[Stored items]
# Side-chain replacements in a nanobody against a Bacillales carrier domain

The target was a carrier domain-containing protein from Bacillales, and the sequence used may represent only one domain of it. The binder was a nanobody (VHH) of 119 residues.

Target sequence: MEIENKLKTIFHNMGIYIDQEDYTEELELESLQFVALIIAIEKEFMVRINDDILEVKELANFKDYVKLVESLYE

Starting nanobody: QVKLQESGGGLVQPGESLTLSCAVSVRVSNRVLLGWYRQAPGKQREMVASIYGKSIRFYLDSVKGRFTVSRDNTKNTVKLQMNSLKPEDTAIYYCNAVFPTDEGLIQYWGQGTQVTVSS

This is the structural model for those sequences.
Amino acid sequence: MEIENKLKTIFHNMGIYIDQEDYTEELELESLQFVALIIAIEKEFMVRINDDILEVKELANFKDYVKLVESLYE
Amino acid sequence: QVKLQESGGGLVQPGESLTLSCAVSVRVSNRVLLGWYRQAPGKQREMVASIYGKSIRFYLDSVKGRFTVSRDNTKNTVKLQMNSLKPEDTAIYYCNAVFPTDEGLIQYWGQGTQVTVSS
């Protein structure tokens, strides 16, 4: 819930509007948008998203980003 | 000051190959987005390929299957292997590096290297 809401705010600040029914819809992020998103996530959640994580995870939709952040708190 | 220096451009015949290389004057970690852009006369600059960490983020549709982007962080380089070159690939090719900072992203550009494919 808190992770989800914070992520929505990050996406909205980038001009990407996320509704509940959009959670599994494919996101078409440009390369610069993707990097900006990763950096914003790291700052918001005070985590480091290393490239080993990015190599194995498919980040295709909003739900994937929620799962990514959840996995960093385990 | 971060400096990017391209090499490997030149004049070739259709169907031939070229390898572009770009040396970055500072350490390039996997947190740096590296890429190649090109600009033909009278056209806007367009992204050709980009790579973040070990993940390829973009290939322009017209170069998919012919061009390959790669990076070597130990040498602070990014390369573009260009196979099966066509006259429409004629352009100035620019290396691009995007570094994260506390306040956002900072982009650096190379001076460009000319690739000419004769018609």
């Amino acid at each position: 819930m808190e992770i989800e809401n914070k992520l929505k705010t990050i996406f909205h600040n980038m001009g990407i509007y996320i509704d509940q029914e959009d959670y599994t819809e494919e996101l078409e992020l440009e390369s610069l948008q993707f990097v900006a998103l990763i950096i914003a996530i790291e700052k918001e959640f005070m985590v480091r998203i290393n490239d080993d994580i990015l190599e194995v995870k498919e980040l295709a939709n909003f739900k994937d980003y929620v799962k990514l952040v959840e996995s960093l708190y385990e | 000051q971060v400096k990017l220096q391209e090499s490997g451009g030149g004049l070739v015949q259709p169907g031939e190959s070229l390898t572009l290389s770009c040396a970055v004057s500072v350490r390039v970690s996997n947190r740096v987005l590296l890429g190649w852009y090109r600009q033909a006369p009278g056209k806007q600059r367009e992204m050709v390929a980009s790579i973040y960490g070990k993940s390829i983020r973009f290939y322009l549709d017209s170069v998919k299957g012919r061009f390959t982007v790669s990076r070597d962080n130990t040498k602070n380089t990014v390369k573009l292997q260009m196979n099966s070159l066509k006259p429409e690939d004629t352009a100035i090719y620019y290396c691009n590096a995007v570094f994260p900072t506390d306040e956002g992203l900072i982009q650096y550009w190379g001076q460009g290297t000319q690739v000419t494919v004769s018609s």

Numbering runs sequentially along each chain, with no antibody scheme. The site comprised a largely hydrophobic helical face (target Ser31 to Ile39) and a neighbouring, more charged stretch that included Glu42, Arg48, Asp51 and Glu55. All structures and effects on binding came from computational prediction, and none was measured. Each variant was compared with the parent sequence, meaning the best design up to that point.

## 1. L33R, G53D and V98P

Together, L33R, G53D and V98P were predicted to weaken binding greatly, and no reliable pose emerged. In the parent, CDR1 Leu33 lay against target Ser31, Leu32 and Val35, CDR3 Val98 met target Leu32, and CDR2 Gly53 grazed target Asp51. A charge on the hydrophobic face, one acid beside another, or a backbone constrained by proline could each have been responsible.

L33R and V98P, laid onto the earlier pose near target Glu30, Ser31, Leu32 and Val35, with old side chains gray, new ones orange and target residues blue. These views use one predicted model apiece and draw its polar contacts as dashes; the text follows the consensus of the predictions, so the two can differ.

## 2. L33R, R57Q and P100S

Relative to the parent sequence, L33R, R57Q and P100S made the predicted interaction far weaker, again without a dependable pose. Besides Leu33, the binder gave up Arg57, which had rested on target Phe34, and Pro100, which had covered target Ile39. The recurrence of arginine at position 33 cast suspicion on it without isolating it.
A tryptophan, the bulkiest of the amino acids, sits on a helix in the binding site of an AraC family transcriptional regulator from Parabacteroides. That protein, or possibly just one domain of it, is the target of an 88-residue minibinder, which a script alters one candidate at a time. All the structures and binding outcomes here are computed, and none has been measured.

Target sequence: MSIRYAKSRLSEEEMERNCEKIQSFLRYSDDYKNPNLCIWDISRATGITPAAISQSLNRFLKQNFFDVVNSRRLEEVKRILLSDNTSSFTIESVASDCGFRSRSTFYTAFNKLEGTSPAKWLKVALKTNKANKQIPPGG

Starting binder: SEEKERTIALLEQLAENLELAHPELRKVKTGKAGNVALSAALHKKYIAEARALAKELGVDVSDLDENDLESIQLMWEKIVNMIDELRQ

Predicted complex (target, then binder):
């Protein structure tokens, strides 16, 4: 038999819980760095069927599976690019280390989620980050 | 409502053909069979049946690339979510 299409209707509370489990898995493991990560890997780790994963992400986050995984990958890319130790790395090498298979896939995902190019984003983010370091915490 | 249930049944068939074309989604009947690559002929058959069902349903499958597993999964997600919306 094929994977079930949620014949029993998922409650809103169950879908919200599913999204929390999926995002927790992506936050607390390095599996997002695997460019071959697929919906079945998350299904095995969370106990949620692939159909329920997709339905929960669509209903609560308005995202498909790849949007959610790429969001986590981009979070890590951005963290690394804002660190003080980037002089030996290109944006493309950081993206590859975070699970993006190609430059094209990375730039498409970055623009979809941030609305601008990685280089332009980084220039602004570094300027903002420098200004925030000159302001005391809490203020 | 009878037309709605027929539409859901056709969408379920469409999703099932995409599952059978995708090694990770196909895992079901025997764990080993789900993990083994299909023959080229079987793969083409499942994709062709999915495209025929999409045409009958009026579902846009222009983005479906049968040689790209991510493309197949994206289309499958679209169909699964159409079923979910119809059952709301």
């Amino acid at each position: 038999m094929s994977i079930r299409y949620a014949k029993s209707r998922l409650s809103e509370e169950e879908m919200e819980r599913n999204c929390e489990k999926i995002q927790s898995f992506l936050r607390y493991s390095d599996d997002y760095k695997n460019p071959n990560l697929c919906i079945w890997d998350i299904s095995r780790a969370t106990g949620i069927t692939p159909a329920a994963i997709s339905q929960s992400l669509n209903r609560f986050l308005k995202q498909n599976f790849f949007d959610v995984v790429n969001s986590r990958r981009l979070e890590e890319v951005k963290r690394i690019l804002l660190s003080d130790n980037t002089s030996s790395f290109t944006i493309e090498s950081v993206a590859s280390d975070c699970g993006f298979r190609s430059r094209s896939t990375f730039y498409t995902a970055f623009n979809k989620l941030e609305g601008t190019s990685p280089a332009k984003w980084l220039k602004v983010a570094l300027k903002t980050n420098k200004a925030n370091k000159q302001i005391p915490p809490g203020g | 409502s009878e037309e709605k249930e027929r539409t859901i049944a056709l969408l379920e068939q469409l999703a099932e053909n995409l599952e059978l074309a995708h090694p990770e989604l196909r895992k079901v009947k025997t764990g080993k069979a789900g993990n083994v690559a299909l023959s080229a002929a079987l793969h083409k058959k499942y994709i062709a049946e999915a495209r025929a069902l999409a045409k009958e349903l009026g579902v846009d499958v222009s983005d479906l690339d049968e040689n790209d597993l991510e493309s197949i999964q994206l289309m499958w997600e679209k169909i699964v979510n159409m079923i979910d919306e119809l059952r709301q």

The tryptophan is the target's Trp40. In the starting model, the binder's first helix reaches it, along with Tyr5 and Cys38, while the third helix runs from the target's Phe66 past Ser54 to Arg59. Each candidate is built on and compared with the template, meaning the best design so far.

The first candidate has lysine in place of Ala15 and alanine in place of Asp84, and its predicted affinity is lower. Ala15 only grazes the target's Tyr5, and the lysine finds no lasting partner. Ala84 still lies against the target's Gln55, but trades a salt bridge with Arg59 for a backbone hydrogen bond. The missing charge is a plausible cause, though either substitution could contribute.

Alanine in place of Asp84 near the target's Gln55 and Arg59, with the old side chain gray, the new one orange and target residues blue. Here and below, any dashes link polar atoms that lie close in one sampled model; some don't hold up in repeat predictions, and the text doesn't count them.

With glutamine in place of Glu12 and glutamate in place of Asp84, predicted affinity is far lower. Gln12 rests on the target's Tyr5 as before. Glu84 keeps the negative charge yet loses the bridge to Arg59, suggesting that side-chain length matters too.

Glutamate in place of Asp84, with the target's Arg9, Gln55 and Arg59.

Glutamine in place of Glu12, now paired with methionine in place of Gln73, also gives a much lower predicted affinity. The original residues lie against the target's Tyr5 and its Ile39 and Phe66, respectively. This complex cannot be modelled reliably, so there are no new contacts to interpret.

**Task instructions**
Copy the entries above exactly, but only from the line holding "## 1. L33R, G53D and V98P" through the line holding "## 2. L33R, R57Q and P100S", both included.

**Response**
## 1. L33R, G53D and V98P

Together, L33R, G53D and V98P were predicted to weaken binding greatly, and no reliable pose emerged. In the parent, CDR1 Leu33 lay against target Ser31, Leu32 and Val35, CDR3 Val98 met target Leu32, and CDR2 Gly53 grazed target Asp51. A charge on the hydrophobic face, one acid beside another, or a backbone constrained by proline could each have been responsible.

L33R and V98P, laid onto the earlier pose near target Glu30, Ser31, Leu32 and Val35, with old side chains gray, new ones orange and target residues blue. These views use one predicted model apiece and draw its polar contacts as dashes; the text follows the consensus of the predictions, so the two can differ.

## 2. L33R, R57Q and P100S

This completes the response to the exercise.